Task item ->
Only the lines from the opening of the material through the one containing "Solution: No, the" should be reproduced, each exactly as it stands.

Given data ->
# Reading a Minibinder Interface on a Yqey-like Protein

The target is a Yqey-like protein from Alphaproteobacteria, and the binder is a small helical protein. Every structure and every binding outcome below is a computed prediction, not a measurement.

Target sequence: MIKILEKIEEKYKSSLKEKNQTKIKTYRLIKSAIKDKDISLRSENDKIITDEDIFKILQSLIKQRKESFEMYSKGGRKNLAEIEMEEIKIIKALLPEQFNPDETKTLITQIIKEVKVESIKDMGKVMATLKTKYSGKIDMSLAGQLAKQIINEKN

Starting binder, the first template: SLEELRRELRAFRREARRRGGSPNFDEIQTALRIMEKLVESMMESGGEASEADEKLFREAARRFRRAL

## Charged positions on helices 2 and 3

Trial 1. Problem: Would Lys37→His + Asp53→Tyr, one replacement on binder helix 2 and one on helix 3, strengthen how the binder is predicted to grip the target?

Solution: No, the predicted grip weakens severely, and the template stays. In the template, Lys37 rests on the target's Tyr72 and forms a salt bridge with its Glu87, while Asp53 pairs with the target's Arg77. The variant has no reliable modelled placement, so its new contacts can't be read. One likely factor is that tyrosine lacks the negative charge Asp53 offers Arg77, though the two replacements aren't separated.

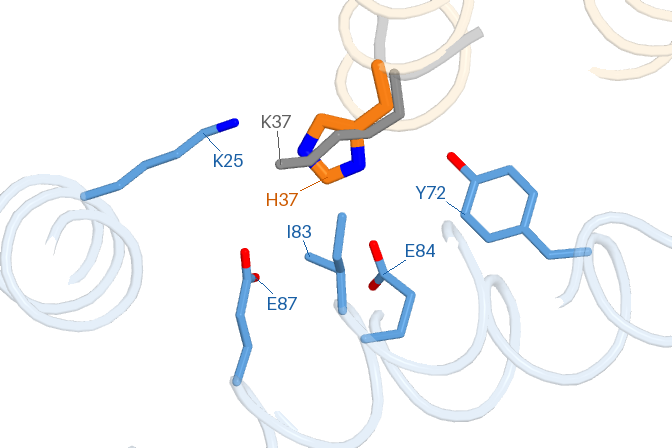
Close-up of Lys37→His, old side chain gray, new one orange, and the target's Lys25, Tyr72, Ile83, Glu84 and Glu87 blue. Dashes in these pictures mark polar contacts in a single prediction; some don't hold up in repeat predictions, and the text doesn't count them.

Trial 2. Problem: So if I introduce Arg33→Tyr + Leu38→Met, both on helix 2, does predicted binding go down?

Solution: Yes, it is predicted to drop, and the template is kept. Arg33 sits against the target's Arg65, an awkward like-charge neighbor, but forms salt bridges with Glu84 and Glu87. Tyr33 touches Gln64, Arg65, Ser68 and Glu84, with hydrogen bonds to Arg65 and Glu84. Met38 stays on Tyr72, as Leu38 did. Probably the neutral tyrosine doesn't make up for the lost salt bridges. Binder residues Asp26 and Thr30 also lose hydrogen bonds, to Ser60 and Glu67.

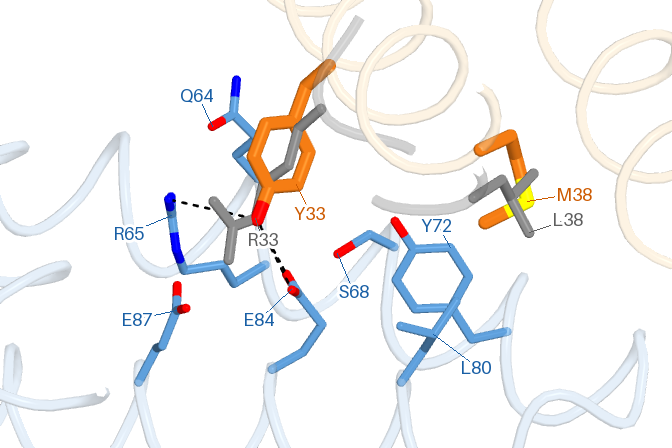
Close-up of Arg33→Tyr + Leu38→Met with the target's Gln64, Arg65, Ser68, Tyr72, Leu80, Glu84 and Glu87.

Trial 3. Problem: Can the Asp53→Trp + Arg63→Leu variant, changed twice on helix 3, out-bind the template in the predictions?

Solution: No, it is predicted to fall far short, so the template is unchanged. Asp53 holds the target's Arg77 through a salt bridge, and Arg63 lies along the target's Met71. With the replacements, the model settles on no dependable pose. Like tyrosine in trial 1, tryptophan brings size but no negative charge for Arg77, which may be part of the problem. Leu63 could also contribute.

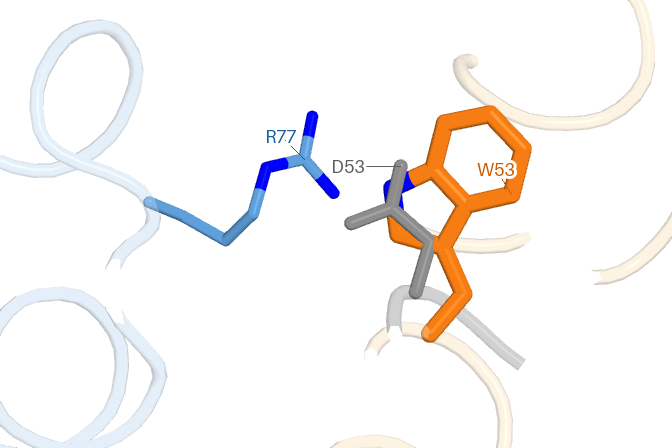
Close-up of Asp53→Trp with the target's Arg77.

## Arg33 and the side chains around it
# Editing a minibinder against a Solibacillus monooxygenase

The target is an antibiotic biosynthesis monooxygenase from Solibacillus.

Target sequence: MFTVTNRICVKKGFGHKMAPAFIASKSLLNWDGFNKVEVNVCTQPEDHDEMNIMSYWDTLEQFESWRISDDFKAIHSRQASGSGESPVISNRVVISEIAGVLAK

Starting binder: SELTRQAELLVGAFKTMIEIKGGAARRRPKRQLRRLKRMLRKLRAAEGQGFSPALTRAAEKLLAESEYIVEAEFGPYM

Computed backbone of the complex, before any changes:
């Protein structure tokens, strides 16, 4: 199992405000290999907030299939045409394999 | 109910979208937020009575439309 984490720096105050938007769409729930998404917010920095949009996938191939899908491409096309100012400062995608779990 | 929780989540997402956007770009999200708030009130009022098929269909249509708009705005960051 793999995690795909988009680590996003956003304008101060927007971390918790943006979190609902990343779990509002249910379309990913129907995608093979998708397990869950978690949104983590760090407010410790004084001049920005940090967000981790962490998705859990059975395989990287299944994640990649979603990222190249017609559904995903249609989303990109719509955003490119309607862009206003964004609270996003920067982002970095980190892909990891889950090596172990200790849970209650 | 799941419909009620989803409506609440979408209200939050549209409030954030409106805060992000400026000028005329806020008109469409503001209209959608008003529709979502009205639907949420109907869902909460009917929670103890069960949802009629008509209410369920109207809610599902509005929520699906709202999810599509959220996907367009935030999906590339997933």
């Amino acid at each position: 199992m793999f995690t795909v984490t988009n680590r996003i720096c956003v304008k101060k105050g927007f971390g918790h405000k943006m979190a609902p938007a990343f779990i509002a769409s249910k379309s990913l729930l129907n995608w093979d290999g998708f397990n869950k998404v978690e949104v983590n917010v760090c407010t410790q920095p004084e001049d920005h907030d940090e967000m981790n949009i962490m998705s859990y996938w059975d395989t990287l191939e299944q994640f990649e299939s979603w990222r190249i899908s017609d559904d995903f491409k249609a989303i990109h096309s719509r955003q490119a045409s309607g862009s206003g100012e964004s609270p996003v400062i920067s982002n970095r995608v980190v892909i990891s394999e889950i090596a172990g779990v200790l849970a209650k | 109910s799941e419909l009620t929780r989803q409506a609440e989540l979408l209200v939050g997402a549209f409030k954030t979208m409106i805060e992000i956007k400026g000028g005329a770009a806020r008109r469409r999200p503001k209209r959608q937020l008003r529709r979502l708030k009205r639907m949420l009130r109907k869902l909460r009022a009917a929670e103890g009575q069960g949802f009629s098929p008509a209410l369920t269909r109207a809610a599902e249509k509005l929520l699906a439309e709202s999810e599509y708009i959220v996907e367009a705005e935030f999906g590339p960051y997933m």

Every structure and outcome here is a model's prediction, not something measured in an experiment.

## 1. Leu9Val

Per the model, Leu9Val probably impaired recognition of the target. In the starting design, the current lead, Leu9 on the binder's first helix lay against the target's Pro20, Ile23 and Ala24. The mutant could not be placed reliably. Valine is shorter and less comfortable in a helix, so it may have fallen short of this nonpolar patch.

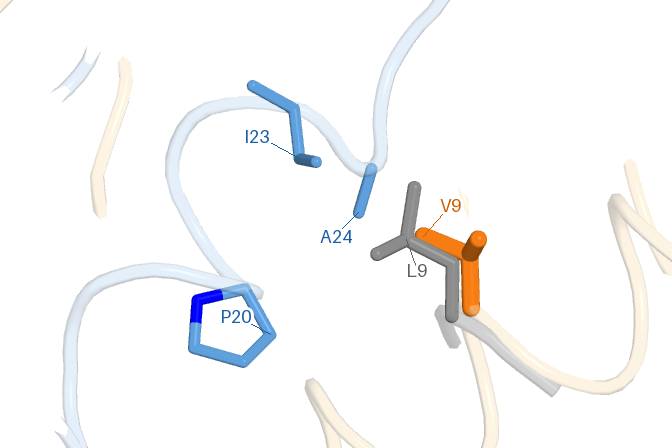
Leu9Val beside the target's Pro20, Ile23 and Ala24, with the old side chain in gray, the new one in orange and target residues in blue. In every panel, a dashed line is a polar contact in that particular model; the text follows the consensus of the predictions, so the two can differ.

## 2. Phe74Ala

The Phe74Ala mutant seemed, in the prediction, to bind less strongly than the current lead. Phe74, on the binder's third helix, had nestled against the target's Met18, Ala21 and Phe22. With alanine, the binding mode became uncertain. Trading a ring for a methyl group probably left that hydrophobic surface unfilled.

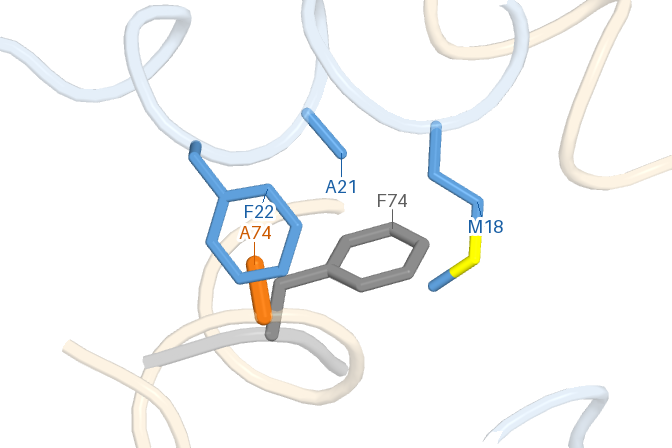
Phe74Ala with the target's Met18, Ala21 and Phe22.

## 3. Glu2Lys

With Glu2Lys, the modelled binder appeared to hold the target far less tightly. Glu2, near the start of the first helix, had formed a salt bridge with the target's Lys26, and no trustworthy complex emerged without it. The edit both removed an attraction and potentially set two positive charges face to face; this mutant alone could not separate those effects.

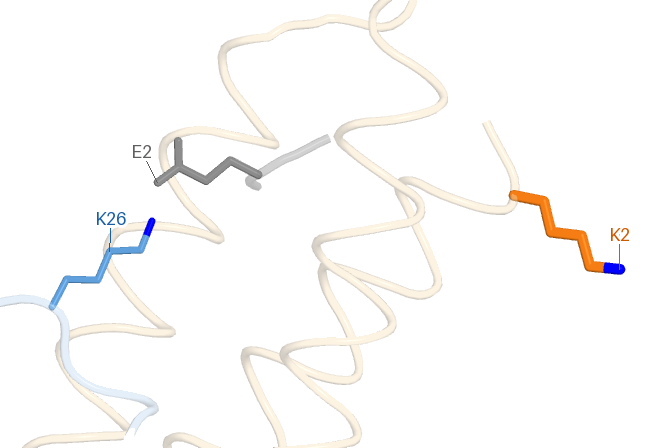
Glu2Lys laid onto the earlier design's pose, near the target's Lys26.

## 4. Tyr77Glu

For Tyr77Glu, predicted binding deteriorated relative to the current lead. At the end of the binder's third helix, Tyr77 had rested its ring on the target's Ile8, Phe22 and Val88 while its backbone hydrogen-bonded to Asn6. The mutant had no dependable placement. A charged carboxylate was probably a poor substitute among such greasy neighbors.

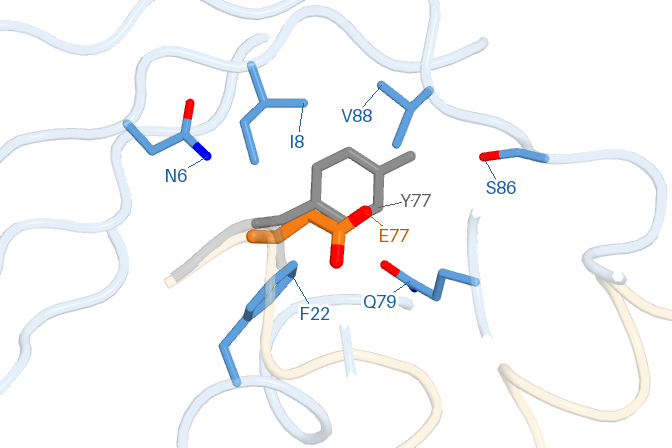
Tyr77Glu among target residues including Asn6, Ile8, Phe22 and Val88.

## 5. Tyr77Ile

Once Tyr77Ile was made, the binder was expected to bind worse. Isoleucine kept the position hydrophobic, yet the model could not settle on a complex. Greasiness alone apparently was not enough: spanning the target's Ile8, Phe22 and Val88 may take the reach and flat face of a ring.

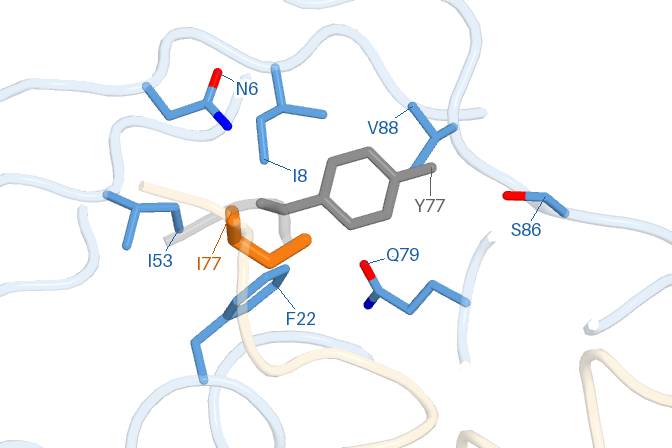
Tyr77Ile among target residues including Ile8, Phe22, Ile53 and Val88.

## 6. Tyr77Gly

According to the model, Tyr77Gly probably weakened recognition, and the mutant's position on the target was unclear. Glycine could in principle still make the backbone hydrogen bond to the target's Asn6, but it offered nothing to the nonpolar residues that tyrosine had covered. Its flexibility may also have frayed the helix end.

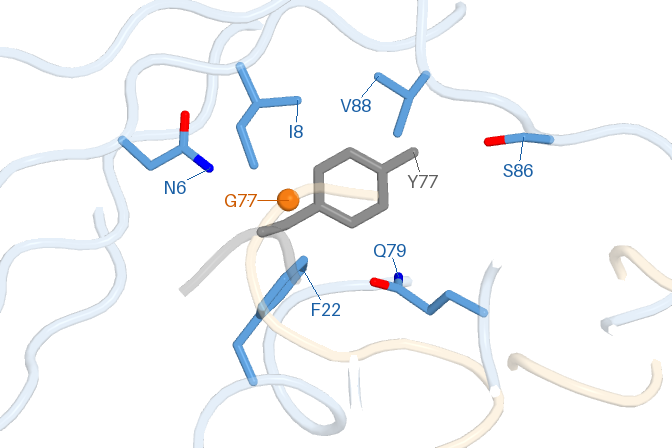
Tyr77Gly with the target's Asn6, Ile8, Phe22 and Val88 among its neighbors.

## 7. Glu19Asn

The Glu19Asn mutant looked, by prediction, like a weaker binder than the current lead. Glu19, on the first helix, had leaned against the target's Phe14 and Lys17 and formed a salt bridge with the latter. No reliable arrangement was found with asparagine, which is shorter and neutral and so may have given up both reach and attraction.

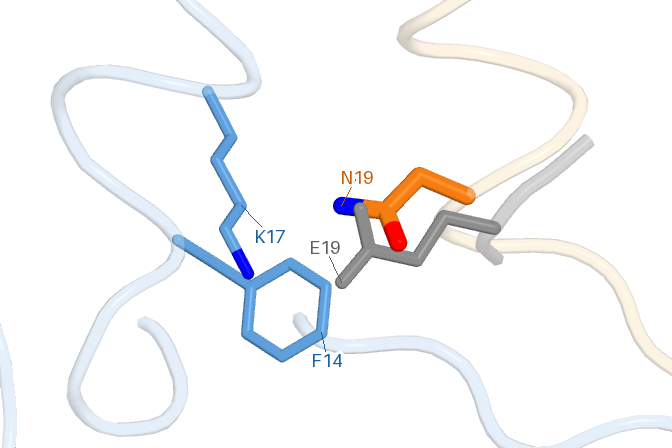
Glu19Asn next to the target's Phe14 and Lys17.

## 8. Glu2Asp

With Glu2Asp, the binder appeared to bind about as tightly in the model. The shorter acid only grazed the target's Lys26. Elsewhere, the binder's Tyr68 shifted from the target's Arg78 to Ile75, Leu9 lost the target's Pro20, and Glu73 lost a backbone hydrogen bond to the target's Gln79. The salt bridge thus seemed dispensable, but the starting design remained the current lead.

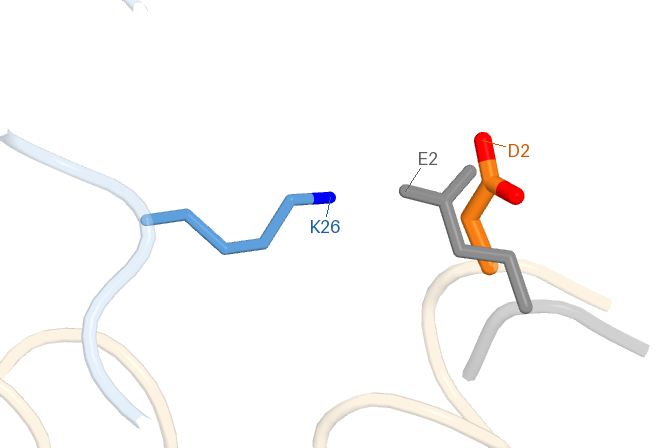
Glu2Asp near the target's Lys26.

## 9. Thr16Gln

Solution to this problem ->
# Reading a Minibinder Interface on a Yqey-like Protein

The target is a Yqey-like protein from Alphaproteobacteria, and the binder is a small helical protein. Every structure and every binding outcome below is a computed prediction, not a measurement.

Target sequence: MIKILEKIEEKYKSSLKEKNQTKIKTYRLIKSAIKDKDISLRSENDKIITDEDIFKILQSLIKQRKESFEMYSKGGRKNLAEIEMEEIKIIKALLPEQFNPDETKTLITQIIKEVKVESIKDMGKVMATLKTKYSGKIDMSLAGQLAKQIINEKN

Starting binder, the first template: SLEELRRELRAFRREARRRGGSPNFDEIQTALRIMEKLVESMMESGGEASEADEKLFREAARRFRRAL

## Charged positions on helices 2 and 3

Trial 1. Problem: Would Lys37→His + Asp53→Tyr, one replacement on binder helix 2 and one on helix 3, strengthen how the binder is predicted to grip the target?

Solution: No, the predicted grip weakens severely, and the template stays. In the template, Lys37 rests on the target's Tyr72 and forms a salt bridge with its Glu87, while Asp53 pairs with the target's Arg77. The variant has no reliable modelled placement, so its new contacts can't be read. One likely factor is that tyrosine lacks the negative charge Asp53 offers Arg77, though the two replacements aren't separated.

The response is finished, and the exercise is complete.